**Problem details**
All lines from the opening of the data to the line containing "A model of the" must be returned unchanged, and only those lines.

**Dataset records**

>>>>>

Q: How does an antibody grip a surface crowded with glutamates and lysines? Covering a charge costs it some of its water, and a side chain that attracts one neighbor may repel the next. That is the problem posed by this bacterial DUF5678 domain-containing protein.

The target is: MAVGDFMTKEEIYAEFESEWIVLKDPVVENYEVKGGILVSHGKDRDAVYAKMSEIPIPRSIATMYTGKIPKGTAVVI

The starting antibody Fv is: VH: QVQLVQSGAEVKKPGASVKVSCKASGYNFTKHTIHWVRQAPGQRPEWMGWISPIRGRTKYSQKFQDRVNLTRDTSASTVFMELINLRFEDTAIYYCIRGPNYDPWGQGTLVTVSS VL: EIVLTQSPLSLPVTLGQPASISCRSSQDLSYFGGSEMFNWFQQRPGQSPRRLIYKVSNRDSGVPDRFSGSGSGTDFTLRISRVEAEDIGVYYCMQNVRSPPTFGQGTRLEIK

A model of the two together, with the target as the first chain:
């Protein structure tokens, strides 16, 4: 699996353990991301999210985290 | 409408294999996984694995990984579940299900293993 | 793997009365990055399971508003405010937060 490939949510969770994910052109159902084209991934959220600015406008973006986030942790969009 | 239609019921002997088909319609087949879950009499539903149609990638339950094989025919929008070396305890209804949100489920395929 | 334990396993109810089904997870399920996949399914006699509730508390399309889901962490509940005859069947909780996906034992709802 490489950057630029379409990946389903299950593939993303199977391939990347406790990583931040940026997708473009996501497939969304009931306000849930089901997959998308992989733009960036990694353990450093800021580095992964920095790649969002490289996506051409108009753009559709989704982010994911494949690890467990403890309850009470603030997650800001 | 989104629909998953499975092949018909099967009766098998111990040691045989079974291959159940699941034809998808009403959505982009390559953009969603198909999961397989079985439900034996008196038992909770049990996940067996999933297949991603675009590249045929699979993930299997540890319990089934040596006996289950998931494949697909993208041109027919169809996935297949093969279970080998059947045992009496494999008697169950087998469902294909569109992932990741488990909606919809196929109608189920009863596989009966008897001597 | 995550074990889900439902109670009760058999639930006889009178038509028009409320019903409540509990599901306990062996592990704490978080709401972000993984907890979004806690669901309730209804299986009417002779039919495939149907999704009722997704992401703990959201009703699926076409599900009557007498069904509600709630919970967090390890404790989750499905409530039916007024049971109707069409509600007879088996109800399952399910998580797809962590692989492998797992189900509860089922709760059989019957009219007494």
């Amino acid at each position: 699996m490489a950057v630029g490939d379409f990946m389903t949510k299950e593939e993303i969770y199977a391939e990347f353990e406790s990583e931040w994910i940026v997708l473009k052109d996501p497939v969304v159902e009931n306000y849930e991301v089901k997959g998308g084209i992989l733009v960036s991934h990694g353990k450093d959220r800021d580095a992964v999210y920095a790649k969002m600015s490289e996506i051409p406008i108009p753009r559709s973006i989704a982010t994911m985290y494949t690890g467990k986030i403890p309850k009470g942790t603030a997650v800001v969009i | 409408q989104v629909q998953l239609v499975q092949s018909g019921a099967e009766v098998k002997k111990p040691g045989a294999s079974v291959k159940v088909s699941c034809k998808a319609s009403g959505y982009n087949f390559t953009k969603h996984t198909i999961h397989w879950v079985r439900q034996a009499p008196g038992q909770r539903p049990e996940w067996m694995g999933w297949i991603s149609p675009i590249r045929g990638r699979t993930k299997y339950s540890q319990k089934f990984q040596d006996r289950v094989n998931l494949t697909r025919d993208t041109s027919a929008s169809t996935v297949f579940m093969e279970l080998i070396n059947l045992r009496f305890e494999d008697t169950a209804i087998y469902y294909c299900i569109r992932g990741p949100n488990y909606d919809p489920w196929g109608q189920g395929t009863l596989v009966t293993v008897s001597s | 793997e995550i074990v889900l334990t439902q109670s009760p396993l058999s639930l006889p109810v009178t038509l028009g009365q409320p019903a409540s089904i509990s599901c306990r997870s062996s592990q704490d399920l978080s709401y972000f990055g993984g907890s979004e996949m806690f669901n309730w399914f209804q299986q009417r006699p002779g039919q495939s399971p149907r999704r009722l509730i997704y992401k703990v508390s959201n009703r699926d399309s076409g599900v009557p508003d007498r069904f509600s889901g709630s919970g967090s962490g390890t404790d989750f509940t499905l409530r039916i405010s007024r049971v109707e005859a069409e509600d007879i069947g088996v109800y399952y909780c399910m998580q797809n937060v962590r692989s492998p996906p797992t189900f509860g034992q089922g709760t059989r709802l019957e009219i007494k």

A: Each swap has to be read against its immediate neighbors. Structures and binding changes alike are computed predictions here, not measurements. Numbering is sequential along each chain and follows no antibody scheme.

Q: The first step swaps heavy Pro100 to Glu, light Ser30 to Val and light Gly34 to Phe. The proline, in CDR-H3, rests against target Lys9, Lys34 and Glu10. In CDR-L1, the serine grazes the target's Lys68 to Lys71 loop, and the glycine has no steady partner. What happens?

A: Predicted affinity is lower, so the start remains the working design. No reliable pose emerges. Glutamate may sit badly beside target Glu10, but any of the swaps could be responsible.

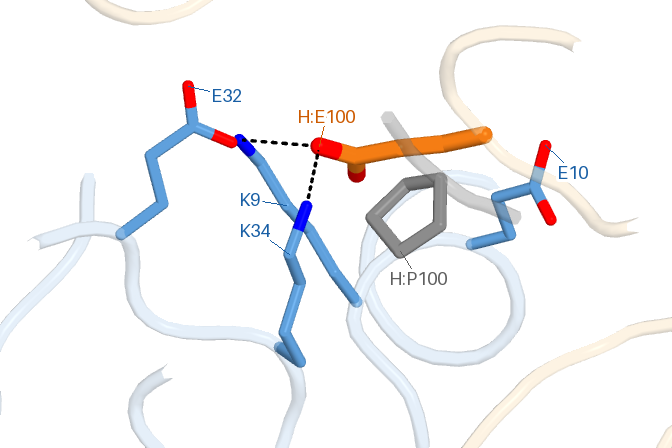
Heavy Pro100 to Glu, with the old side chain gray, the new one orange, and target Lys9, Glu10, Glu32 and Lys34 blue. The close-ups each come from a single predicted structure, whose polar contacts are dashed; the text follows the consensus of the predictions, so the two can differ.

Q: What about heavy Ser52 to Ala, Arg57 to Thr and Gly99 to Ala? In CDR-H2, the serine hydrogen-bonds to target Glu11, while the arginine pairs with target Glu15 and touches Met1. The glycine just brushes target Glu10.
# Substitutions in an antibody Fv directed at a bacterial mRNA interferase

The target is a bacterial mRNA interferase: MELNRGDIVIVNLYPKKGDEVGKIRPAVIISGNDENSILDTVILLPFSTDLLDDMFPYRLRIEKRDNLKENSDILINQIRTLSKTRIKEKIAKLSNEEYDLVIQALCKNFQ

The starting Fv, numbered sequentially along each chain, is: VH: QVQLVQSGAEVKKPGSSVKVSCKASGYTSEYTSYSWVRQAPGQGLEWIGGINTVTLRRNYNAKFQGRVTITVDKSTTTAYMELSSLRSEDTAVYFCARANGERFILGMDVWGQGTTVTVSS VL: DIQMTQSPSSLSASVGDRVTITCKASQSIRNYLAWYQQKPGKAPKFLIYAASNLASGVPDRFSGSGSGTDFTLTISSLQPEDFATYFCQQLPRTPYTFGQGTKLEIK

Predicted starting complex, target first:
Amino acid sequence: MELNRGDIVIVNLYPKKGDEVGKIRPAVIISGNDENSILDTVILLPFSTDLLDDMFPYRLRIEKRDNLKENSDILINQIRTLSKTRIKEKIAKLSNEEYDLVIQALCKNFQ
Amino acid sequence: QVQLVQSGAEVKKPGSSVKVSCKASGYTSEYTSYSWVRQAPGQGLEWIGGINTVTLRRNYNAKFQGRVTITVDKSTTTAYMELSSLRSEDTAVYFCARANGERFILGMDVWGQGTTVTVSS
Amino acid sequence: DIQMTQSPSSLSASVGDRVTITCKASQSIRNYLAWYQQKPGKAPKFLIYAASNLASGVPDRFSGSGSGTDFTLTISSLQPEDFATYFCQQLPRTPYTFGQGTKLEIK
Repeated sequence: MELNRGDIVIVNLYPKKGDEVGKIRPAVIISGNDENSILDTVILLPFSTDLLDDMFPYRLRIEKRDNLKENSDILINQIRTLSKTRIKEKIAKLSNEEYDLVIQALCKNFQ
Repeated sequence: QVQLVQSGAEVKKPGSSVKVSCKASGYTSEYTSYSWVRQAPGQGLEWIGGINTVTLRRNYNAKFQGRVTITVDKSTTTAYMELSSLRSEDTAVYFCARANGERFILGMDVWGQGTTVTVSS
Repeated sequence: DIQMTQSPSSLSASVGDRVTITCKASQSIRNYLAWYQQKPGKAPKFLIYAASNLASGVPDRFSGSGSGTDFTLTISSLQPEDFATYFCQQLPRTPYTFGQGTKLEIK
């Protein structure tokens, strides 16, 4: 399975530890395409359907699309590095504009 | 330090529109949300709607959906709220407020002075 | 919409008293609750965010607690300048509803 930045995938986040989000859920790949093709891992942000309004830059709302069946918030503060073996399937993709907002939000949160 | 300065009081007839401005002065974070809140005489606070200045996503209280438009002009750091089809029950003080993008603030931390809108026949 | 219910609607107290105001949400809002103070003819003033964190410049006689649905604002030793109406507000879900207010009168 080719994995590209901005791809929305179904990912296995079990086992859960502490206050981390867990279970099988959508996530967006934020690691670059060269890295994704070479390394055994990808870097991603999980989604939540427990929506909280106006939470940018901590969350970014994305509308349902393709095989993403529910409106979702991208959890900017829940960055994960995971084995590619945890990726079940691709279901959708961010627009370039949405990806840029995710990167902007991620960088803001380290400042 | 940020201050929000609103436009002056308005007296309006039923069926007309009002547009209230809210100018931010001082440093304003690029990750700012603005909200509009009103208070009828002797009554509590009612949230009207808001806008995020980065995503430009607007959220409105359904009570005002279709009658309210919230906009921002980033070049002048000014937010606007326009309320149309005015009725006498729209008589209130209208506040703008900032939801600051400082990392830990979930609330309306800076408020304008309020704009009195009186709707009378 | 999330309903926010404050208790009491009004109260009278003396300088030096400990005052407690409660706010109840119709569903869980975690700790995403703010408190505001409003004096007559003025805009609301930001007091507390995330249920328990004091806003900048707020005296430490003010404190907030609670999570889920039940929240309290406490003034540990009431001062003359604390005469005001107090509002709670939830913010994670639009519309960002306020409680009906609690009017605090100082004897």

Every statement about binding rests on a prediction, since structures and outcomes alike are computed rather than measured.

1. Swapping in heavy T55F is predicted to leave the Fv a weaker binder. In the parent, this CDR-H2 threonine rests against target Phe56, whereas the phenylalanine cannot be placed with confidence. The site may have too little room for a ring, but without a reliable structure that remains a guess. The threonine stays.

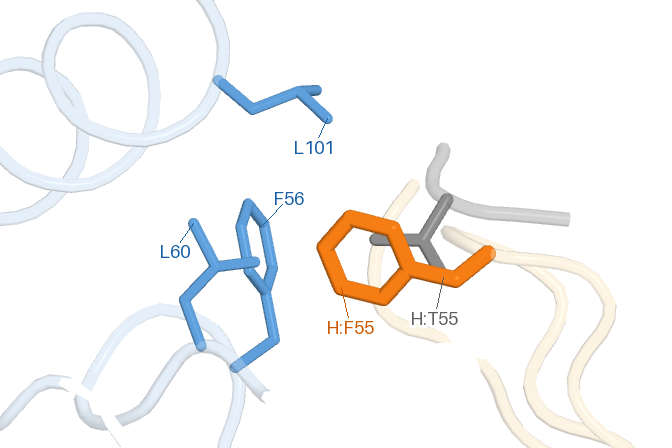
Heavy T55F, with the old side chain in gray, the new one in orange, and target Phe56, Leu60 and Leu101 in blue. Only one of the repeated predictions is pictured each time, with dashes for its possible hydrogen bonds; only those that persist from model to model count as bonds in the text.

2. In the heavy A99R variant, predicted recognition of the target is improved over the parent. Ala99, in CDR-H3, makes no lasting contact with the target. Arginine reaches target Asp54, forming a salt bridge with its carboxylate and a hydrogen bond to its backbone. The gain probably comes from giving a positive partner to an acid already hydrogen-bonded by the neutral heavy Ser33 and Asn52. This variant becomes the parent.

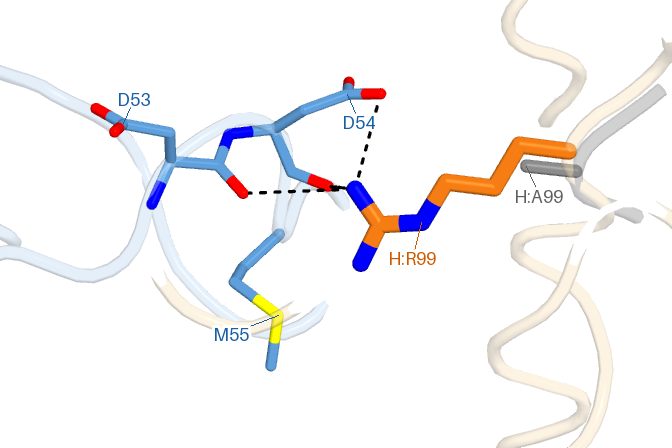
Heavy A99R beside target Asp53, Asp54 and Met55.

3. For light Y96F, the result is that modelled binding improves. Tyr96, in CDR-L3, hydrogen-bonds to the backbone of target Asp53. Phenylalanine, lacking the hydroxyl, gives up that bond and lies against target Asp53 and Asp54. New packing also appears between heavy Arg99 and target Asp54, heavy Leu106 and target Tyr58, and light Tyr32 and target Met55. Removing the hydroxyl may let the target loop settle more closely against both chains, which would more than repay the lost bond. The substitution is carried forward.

<<<<<

**Answer for the task**
Q: How does an antibody grip a surface crowded with glutamates and lysines? Covering a charge costs it some of its water, and a side chain that attracts one neighbor may repel the next. That is the problem posed by this bacterial DUF5678 domain-containing protein.

The target is: MAVGDFMTKEEIYAEFESEWIVLKDPVVENYEVKGGILVSHGKDRDAVYAKMSEIPIPRSIATMYTGKIPKGTAVVI

The starting antibody Fv is: VH: QVQLVQSGAEVKKPGASVKVSCKASGYNFTKHTIHWVRQAPGQRPEWMGWISPIRGRTKYSQKFQDRVNLTRDTSASTVFMELINLRFEDTAIYYCIRGPNYDPWGQGTLVTVSS VL: EIVLTQSPLSLPVTLGQPASISCRSSQDLSYFGGSEMFNWFQQRPGQSPRRLIYKVSNRDSGVPDRFSGSGSGTDFTLRISRVEAEDIGVYYCMQNVRSPPTFGQGTRLEIK

A model of the two together, with the target as the first chain:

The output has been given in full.